/---

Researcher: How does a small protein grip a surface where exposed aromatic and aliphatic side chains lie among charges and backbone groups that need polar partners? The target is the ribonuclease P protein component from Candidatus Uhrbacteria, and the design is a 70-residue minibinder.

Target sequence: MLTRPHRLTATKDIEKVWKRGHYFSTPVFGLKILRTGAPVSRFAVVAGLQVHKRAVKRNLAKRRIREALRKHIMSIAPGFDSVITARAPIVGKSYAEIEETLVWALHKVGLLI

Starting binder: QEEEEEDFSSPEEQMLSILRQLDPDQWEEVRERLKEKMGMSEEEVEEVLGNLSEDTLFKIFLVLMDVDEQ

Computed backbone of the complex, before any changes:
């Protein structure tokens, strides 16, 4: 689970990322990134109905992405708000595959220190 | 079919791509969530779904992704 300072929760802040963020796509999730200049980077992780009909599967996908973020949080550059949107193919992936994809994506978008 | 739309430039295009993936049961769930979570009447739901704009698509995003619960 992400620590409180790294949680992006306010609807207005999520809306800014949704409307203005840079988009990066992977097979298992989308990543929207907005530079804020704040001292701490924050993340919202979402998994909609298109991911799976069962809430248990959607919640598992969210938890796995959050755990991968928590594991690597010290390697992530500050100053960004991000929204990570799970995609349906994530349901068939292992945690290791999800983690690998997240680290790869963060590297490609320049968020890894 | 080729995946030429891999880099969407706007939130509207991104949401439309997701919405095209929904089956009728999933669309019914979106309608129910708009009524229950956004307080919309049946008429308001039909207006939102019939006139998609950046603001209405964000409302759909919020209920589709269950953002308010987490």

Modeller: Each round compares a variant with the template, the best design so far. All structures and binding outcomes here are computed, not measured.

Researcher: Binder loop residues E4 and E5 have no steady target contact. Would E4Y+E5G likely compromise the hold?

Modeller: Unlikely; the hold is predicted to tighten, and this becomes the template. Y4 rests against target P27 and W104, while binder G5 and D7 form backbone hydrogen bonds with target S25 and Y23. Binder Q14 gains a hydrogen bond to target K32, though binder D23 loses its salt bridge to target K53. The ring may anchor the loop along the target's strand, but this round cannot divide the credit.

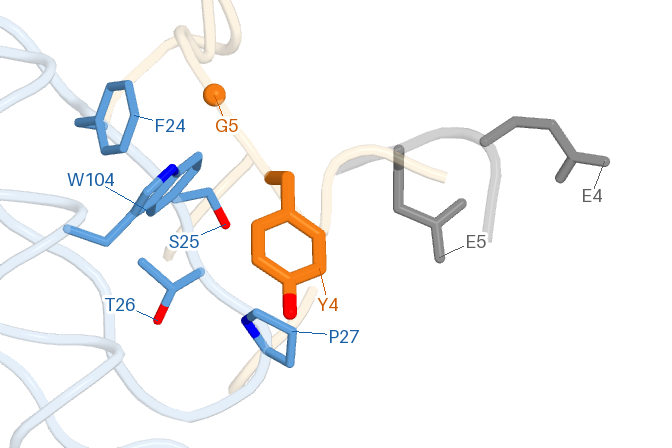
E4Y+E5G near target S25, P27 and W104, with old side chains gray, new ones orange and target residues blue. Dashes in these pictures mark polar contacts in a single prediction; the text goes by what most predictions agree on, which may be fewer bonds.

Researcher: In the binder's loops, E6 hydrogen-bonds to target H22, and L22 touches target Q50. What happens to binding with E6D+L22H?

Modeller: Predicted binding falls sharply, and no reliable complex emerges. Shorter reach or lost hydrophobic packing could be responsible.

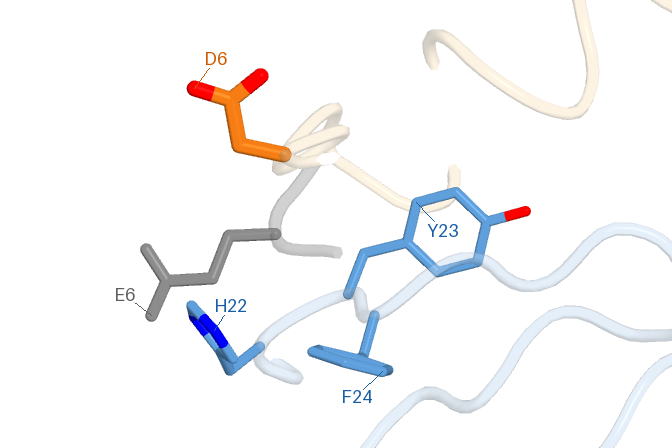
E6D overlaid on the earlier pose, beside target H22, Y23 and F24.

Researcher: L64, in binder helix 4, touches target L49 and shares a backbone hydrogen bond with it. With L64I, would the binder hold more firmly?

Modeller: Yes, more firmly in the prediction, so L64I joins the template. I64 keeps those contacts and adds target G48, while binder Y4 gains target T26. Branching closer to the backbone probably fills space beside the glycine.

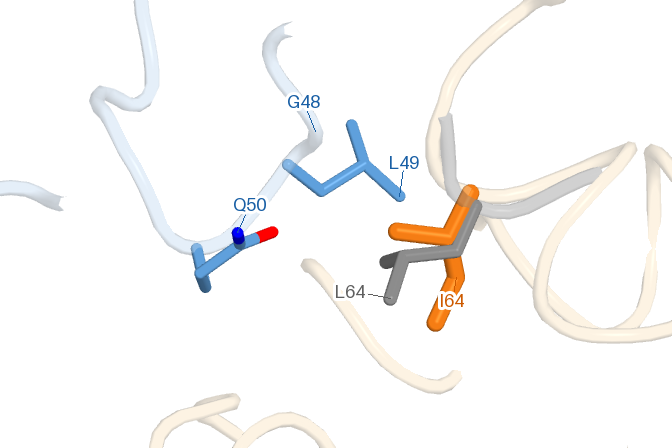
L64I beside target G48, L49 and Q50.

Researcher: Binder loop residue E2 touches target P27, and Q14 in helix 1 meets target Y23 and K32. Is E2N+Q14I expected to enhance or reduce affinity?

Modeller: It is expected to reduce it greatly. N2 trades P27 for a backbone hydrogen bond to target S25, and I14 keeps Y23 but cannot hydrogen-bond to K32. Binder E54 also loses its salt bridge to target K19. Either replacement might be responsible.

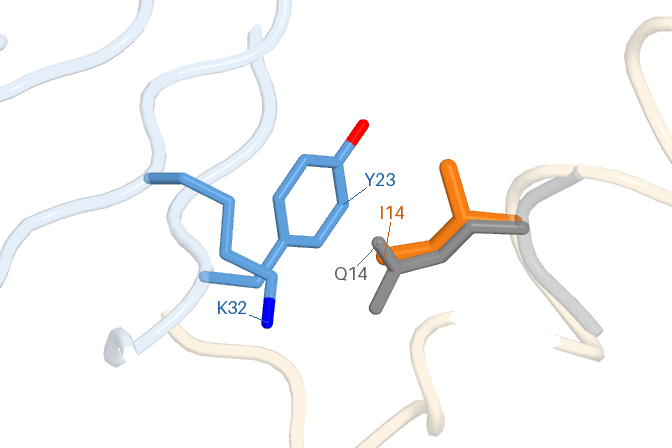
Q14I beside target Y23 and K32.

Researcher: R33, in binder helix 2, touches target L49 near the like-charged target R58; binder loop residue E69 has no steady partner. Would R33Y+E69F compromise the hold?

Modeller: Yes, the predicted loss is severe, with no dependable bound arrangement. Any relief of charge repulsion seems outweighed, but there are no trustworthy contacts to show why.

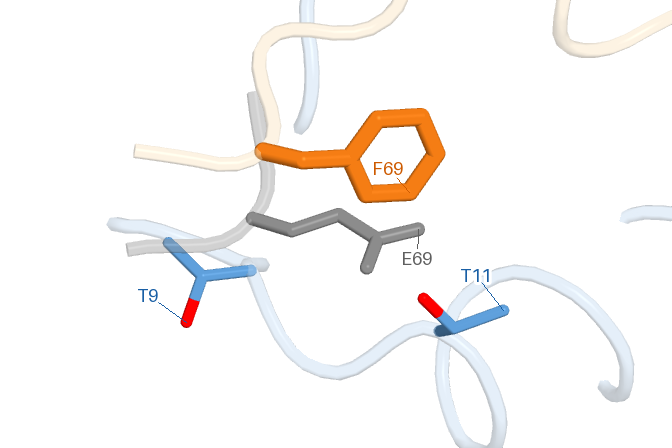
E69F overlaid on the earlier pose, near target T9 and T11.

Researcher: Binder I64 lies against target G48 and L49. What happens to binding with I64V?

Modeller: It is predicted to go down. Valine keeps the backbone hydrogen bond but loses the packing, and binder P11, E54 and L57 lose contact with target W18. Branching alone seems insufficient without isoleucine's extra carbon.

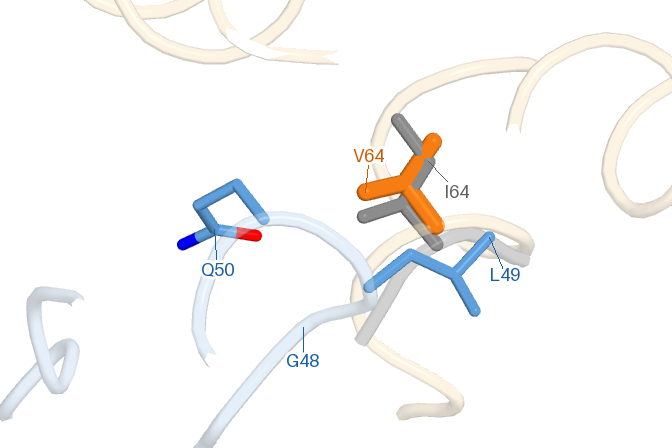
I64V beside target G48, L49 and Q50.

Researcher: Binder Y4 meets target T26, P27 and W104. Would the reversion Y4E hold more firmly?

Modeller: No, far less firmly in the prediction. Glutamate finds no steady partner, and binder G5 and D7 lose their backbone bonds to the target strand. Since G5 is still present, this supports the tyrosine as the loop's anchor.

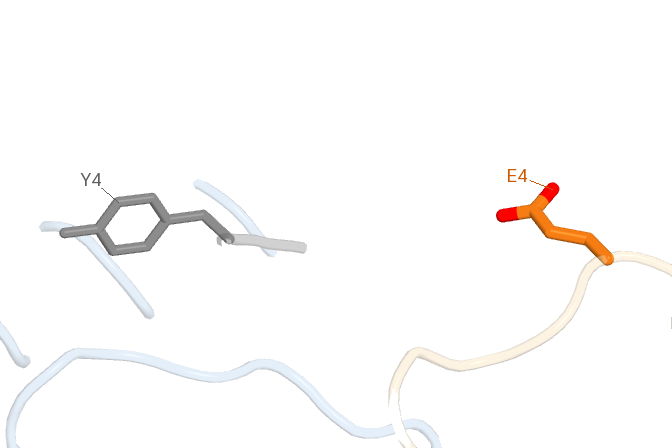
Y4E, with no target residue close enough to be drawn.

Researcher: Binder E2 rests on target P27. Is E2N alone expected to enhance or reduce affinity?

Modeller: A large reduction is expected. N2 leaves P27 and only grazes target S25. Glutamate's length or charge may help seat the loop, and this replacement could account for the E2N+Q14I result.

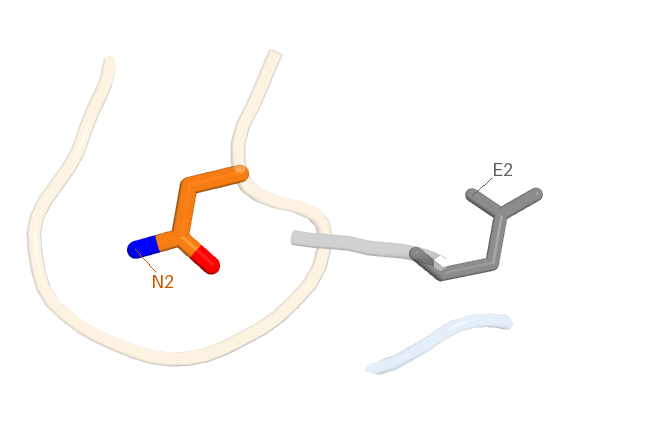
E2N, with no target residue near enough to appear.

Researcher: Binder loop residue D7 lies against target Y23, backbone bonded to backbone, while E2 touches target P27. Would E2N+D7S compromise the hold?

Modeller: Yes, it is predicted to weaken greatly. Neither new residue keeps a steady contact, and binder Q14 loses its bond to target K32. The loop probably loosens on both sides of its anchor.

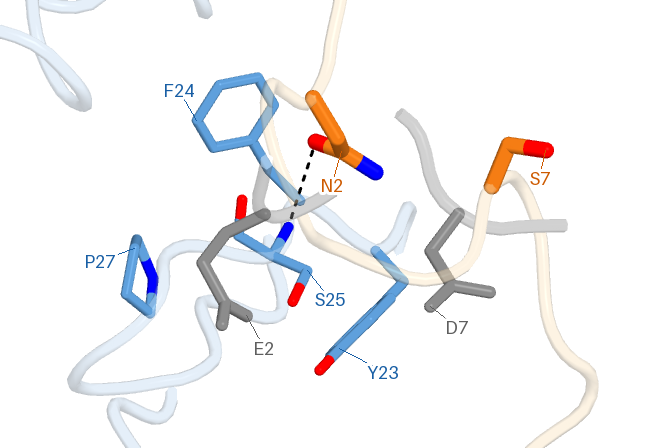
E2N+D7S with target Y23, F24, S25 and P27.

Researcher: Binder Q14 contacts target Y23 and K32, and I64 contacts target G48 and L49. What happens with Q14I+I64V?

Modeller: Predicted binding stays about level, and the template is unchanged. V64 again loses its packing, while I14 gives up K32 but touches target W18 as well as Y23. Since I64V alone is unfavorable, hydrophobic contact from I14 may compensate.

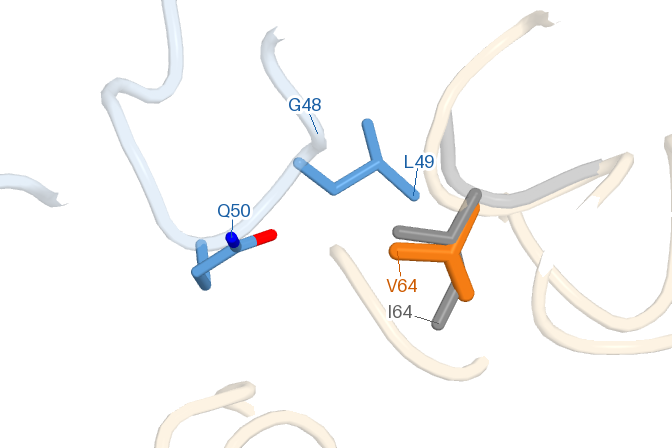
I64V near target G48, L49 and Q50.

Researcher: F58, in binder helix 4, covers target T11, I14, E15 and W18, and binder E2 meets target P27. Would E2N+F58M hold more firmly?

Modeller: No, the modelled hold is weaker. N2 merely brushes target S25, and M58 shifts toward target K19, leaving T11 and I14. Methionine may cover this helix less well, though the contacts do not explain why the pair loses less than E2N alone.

\---

Exactly the lines above, from the one containing "Modeller: Yes, it" down to the one containing "I64V near target G48, L49 and Q50.", are to be repeated, including both ends. Pictures are not part of the copy.

Response for this exercise:
Modeller: Yes, it is predicted to weaken greatly. Neither new residue keeps a steady contact, and binder Q14 loses its bond to target K32. The loop probably loosens on both sides of its anchor.

E2N+D7S with target Y23, F24, S25 and P27.

Researcher: Binder Q14 contacts target Y23 and K32, and I64 contacts target G48 and L49. What happens with Q14I+I64V?

Modeller: Predicted binding stays about level, and the template is unchanged. V64 again loses its packing, while I14 gives up K32 but touches target W18 as well as Y23. Since I64V alone is unfavorable, hydrophobic contact from I14 may compensate.

I64V near target G48, L49 and Q50.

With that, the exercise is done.